12 steps to fast-track FgrPP production
The program involves 12 clearly defined steps to engage the entire PP packaging supply chain (food and nonfood). These steps begin with auditing PP material streams in target regions of the Americas to characterize feedstock physically and chemically and extends to preparing submissions to the FDA for novel recycling processes, licensing advanced mechanical recycling technologies and disseminating results to demonstrate the recyclability and value of post-consumer FgrPP.
Each facet of the process is designed to fast-track the production of top-quality FgrPP.
An additional aspect of the NextLoopp process is its development of high-performance grades from nonfood fractions of postconsumer rPP. Known as PPristine INRT grades, these materials feature clean compositions and low levels of VOCs, or volatile organic compounds, making them ideal for contact-sensitive cosmetic applications and low-VOCs automotive interior components.
Recycling postconsumer PP into FgrPP is a technically demanding but achievable process with modern equipment. The challenge is investment in sustainable, low-carbon packaging and recycling systems. Addressing the recyclability of all plastics—particularly FgrPP—offers the best business case for expanding infrastructure and local recycling capacity.
By tailoring NextLoopp Americas to local conditions, regulations and resources, the program expects strong momentum from U.S. businesses. The pressing need to demonstrate the recyclability of FgrPP could lead to even greater success here than in Europe.
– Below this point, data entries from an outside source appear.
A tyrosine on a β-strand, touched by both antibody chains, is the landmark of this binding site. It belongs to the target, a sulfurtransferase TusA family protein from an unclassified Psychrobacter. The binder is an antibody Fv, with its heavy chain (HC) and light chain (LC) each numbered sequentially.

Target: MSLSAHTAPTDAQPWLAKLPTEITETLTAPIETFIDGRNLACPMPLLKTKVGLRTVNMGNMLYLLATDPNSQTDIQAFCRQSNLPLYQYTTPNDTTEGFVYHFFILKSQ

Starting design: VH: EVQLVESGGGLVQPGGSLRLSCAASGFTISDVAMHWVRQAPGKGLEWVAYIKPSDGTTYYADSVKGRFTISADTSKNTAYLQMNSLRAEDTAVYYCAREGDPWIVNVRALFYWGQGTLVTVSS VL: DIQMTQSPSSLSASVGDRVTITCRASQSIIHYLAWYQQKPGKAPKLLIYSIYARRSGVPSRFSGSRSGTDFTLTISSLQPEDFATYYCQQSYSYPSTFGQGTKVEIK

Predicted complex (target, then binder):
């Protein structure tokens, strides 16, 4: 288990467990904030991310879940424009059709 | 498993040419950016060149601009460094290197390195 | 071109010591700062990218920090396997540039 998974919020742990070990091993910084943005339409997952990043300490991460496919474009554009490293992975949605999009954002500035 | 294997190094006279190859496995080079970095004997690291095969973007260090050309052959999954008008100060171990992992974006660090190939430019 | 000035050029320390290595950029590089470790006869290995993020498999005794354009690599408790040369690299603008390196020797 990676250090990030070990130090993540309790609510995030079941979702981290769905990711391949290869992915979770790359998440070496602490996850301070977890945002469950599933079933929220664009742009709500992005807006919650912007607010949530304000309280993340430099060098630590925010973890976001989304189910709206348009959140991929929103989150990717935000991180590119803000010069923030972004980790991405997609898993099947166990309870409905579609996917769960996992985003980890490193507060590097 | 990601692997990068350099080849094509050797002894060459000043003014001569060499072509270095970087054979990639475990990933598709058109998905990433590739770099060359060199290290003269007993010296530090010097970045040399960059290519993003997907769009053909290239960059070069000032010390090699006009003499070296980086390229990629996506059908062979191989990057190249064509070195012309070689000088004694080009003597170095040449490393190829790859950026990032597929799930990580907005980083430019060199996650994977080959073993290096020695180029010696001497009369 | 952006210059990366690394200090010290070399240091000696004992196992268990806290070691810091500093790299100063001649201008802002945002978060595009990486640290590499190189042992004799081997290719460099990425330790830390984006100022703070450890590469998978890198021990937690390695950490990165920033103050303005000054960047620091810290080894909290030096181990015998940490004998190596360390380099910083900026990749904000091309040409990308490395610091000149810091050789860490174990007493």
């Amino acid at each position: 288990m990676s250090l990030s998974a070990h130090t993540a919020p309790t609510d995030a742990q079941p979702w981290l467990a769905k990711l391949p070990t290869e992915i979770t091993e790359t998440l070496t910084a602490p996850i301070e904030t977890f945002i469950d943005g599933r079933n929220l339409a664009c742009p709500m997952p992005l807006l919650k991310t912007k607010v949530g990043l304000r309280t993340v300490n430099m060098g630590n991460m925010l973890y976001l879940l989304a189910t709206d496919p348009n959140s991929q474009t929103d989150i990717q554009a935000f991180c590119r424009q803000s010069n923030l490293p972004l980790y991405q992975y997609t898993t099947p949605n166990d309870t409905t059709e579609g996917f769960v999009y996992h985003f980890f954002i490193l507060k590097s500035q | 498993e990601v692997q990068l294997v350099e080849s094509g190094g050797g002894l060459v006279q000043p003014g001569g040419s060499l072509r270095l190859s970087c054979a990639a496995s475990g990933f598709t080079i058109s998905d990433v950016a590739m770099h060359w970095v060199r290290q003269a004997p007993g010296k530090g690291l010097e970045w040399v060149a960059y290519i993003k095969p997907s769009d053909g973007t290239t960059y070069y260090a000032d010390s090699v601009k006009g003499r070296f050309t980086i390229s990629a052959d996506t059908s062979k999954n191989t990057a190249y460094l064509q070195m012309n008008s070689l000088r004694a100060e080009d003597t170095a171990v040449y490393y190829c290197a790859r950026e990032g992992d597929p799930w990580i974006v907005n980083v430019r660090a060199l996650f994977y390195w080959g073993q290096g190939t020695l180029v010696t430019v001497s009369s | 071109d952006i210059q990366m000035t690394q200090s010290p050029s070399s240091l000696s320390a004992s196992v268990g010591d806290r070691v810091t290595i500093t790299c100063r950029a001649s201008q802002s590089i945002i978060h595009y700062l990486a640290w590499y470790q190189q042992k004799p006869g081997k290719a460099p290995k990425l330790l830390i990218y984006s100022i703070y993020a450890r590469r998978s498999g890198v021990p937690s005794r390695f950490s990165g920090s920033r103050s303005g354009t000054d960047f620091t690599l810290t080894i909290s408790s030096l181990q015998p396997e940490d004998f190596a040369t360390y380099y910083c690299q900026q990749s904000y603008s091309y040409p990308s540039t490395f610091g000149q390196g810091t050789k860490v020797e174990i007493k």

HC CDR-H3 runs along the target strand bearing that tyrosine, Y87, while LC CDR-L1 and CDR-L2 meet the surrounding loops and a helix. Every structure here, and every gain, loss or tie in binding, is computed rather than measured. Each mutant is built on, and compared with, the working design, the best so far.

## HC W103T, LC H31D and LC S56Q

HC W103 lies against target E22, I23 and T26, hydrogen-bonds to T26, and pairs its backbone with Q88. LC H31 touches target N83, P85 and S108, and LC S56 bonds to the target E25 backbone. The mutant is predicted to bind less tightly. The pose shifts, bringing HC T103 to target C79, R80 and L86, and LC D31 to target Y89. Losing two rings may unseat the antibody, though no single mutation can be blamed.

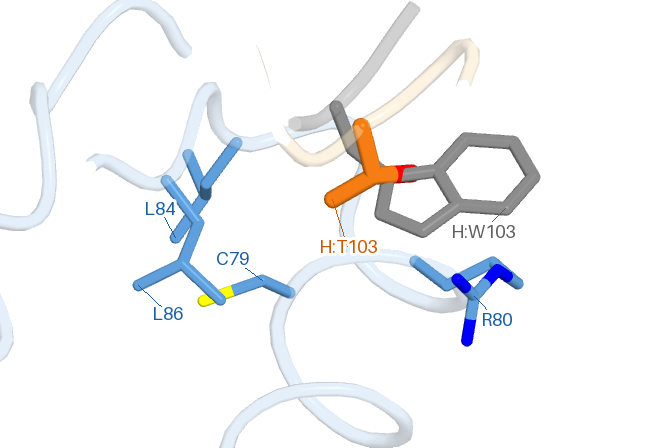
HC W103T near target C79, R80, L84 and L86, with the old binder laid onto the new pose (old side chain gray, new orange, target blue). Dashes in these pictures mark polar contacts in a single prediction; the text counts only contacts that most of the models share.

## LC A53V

Professor Edward Kosior is with London-based Nextek, which has provided expertise in the design, optimization, processing and recycling of plastics since 2004, and NextLoopp, which is a global multiparticipant project that is using commercially proven technologies that include markers to separate food-grade polypropylene, or PP, and decontamination technologies designed to ensure compliance with food-grade standards in the EU and the U.S.